The LockIn GUI graphs the fluorescence voltage signal as well as temperature data in multiple plots. DNALockIn acquires the temperature and fluorescence signals at 200 kHz every 0.1 seconds (20000 data points). Select signals and their associated spectra are displayed in the two left-hand graphs. Fluorescence voltage and temperature (averaged over the 20000 points every 0.1 seconds) versus time are plotted in the upper right-hand graph. Fluorescence voltage versus temperature is plotted in the lower right-hand graph.


Before starting a run, use the Clear button to clear out data accumulated from setting up or from a previous run.

Use the Open file ... button to save to a file. Data will be continuously saved to the file, including all data after the "Clear" button was pressed. (If you press the Clear button while a file is open, only the plot is cleared, but all data is still saved.) At the end of the run, Close the file, so that no more data is saved.

The data will be tab-delimited and can be read into Matlab with the load command. The data will be in 3 columns of time, temperature, and fluorescence signal.
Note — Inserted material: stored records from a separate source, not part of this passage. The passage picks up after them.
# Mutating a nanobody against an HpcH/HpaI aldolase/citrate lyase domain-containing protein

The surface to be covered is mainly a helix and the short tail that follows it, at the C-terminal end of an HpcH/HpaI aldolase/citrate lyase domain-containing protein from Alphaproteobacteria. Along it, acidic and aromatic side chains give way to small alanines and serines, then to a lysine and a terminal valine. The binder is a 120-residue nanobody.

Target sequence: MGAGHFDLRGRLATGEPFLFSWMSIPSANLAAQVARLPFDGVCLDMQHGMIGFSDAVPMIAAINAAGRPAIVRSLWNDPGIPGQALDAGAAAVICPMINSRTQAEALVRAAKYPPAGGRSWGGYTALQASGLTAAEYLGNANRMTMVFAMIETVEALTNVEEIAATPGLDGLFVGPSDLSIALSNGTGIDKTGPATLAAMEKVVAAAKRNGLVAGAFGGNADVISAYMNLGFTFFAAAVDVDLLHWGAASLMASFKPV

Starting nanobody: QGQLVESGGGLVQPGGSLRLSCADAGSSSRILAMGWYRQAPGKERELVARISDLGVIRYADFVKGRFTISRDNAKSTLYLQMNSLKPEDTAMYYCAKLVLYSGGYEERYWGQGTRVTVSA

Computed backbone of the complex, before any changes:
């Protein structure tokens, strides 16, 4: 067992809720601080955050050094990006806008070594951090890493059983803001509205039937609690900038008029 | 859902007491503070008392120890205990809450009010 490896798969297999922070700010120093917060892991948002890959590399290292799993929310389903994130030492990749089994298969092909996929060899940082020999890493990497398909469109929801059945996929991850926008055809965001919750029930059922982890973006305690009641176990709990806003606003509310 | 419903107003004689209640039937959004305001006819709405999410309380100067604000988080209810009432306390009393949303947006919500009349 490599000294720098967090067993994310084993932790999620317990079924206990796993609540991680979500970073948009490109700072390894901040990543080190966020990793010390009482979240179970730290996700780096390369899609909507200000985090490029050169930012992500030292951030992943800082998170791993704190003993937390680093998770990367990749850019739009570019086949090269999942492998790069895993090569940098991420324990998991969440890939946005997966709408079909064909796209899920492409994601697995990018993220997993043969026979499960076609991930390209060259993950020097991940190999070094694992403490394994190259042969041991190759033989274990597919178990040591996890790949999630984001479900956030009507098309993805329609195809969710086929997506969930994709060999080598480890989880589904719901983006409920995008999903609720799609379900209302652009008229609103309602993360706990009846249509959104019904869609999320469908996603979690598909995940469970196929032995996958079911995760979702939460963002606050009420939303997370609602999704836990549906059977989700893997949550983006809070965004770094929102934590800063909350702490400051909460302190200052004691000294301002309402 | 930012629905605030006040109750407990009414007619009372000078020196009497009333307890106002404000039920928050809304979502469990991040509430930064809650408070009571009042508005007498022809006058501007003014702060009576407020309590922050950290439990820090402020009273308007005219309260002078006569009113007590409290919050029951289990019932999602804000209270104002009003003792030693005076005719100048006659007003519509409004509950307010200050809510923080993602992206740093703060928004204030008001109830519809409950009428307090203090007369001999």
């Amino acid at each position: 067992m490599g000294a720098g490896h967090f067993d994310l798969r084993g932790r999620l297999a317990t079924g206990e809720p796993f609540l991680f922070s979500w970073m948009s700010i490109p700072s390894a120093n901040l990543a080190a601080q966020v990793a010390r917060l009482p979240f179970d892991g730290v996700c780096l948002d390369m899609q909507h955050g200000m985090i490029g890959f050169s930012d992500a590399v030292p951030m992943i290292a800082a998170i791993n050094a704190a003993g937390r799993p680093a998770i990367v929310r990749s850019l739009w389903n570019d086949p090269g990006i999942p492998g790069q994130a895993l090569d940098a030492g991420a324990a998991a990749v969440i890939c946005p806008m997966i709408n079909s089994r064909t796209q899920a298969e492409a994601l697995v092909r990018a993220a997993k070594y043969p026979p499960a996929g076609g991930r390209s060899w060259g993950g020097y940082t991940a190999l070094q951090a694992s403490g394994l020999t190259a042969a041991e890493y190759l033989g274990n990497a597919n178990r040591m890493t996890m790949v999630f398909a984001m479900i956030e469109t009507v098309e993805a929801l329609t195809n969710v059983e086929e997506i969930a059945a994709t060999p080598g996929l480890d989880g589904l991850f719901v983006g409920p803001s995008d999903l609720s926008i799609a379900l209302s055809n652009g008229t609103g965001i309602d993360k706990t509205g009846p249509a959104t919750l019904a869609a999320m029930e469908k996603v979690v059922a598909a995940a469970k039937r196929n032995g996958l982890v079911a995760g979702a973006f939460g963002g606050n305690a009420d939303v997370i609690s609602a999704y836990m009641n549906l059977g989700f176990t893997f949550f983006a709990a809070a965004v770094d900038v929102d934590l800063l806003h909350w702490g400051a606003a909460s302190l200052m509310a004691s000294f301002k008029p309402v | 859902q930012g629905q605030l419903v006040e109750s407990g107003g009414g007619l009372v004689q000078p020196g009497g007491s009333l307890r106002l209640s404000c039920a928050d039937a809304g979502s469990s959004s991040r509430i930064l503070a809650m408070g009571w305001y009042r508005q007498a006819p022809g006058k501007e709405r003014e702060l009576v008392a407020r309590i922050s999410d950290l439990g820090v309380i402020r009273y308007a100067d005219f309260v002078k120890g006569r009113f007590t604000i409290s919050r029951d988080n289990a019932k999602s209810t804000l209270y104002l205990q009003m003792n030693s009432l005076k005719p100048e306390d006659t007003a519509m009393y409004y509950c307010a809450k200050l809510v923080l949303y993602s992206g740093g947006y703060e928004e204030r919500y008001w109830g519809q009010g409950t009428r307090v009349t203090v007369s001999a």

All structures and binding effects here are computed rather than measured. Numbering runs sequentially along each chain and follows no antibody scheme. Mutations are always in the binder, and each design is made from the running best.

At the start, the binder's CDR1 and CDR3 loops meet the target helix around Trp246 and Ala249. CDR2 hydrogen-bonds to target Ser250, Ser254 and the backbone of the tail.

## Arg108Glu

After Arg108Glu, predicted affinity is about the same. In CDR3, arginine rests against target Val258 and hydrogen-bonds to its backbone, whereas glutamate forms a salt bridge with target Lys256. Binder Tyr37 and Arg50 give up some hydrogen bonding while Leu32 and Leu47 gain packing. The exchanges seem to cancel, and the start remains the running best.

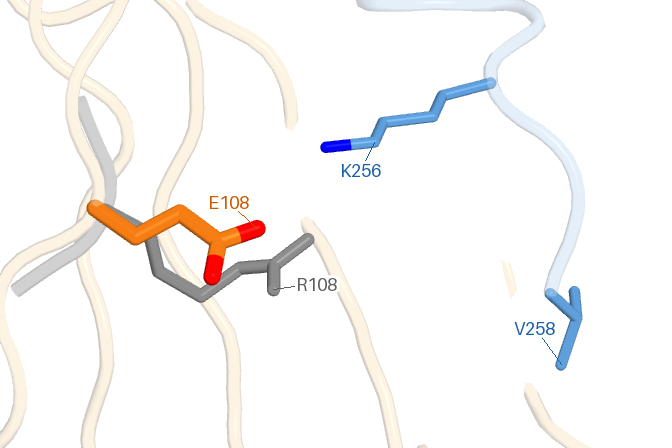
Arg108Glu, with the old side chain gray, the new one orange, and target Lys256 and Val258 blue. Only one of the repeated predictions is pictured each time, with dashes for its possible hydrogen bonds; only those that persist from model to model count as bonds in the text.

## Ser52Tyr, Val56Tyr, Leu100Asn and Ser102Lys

Troubleshooting: If there is a data acquisition error, for example, "Data acquisition cannot start!", it may be the DAQ device is not working. Try physically disconnecting the USB cable from the DAQ box and then reconnecting it. The X-series devices (blue and silver boxes) have on/off switches: make sure it is on or toggle the power off and on. If that fails, open the Measurement and Automation Explorer ("MAX"), open the Devices and Interfaces drop-down on the left side, and make sure there is only one "NI USB-6xxx" entry and that it is called "Dev1." Try to run the DNAMelter program again, and/or close it, re-open it, and run it again. If this does not work, consult an Instructor.

Options:

Clicking on the icon in the upper-left corner or pressing Alt-space will bring up the system menu. The system menu contains options for showing the about box, and for saving/loading the current configuration.